Bank withdrawal limits are also curtailing transactions at a time when the travelling public more cash.
To further worsen the predicament for many, a number of schools have hiked next year’s fees, giving parents stress and headaches as they prepare for the education of their children in 2020.
With the way the economy has been performing, it is also highly possible that many employees will go to Christmas before receiving their salaries with many companies and organisations underperforming.
The state of affairs in the country makes the impending Christmas holiday to be the last thing to think about for many troubled Zimbabweans.
Bulawayo resident, Paul Sixpence told CITE there would be nothing to celebrate for the ordinary Zimbabweans.
“Without doubt, it (the Christmas) will be a bleak holiday for the ordinary citizen, more so for the vulnerable civil servants and others who earn their salaries in local currency,” bemoaned Sixpence.

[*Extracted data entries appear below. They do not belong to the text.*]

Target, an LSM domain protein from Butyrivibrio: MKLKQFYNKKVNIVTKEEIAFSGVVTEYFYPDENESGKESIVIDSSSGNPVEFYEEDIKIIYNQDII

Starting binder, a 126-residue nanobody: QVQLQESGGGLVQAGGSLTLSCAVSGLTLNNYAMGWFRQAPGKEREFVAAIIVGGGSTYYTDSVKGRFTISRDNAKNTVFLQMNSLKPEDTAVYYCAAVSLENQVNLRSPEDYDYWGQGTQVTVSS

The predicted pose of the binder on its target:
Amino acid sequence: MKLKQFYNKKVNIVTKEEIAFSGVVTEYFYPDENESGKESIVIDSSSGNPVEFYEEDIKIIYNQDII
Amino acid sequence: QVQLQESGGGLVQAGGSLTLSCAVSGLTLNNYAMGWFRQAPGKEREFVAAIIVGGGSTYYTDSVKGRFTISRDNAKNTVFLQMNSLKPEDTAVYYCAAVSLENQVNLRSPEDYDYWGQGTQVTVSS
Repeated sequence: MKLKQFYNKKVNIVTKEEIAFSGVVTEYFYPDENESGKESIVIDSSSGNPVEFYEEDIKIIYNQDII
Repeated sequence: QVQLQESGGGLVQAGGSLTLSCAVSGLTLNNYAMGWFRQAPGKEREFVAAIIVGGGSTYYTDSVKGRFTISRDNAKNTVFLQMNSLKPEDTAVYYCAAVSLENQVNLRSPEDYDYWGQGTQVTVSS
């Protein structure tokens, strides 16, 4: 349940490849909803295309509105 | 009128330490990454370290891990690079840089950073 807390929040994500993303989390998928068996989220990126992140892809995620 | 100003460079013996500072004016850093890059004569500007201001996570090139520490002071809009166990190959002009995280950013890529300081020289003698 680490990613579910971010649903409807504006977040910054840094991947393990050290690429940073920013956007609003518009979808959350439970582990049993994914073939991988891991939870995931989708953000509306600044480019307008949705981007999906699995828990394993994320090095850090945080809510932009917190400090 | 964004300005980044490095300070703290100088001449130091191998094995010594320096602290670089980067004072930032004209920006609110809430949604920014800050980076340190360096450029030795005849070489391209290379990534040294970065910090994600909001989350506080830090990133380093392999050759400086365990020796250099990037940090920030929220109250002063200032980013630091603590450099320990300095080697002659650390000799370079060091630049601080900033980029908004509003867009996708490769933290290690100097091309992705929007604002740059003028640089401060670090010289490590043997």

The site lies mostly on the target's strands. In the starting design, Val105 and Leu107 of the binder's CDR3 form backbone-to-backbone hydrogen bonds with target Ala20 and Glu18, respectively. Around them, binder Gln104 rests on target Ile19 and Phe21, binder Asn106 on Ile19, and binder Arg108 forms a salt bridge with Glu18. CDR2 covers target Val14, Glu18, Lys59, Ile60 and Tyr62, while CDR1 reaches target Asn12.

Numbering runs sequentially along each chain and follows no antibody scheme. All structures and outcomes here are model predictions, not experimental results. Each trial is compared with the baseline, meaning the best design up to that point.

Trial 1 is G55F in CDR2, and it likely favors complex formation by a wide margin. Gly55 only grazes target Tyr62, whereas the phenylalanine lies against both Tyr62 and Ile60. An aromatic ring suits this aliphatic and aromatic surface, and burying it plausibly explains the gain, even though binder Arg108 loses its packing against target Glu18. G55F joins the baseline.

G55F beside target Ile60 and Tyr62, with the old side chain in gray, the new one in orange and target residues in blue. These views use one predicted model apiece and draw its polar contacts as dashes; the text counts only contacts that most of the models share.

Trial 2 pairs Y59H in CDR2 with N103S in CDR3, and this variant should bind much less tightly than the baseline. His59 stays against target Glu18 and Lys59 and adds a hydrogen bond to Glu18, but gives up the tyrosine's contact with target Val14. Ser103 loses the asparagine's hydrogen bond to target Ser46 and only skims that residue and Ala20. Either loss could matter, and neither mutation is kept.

“Prices of almost everything are indexed in USD terms, yet local salaries are not.”
Ndumiso Ncube, another resident of Bulawayo, said people should use the Christmas holiday to reflect on their successes for the year.
“Personally, I am looking forward to a Christmas where families come together and celebrate their year`s successes and do thanksgiving in unison,” he said.
“This and the level of euphoria may, therefore, be affected by the unfavourable economic situation and eroded consumer buying power especially for the local currency earners who also do not have diaspora support.”
Ncube said spending and partying cannot be totally ruled out during the Christmas holidays.
“Some goods are price inelastic as per the price elasticity of demand theory,” he added.
“For example, I foresee the same amount of alcohol being consumed as in the previous years. However, for luxury travelling and parties, they are going to be there but not as in the prior years as people have less disposable incomes.
Linda Mpofu of Gwanda, Matabeleland South, said she foresaw a gloomy Christmas.
“With the way things are I foresee a gloomy Christmas because of the economic situation we are currently in,” said Mpofu.
“Most people are worried about school fees which have increased tremendously, so it is better to pay fees first than to be merry and when fees would have been paid there will be absolutely nothing left for families to be merry. Of course Christmas is a time for festivities but this time around I really don’t see any of that.”
She said fuel shortages, high transport fares and the limited number of the affordable ZUPCO buses would limit the number of those who would want to travel during the holidays.
She added: “But again, people always budget and do whatever they can to have a wonderful Christmas. I would not be really surprised to see parties and people drinking because everyone always keeps that last chicken, that last bottle of whiskey for Christmas Day. We will wait to see but things are not looking good economically. Only a few will truly enjoy the festivities.”
Pelandaba-Mpopoma legislator, Charles Moyo, said Zimbabweans had nothing to celebrate in as far as Christmas was concerned.
“With 99 percent unemployment rate blended with extreme poverty levels, spiralling inflation and sharp daily price increases of basic commodities there is no Christmas in Zimbabwe,” he said.
Moyo said with fuel challenges being experienced country-wide visiting relatives who are based outside the country risked being stuck upon arrival.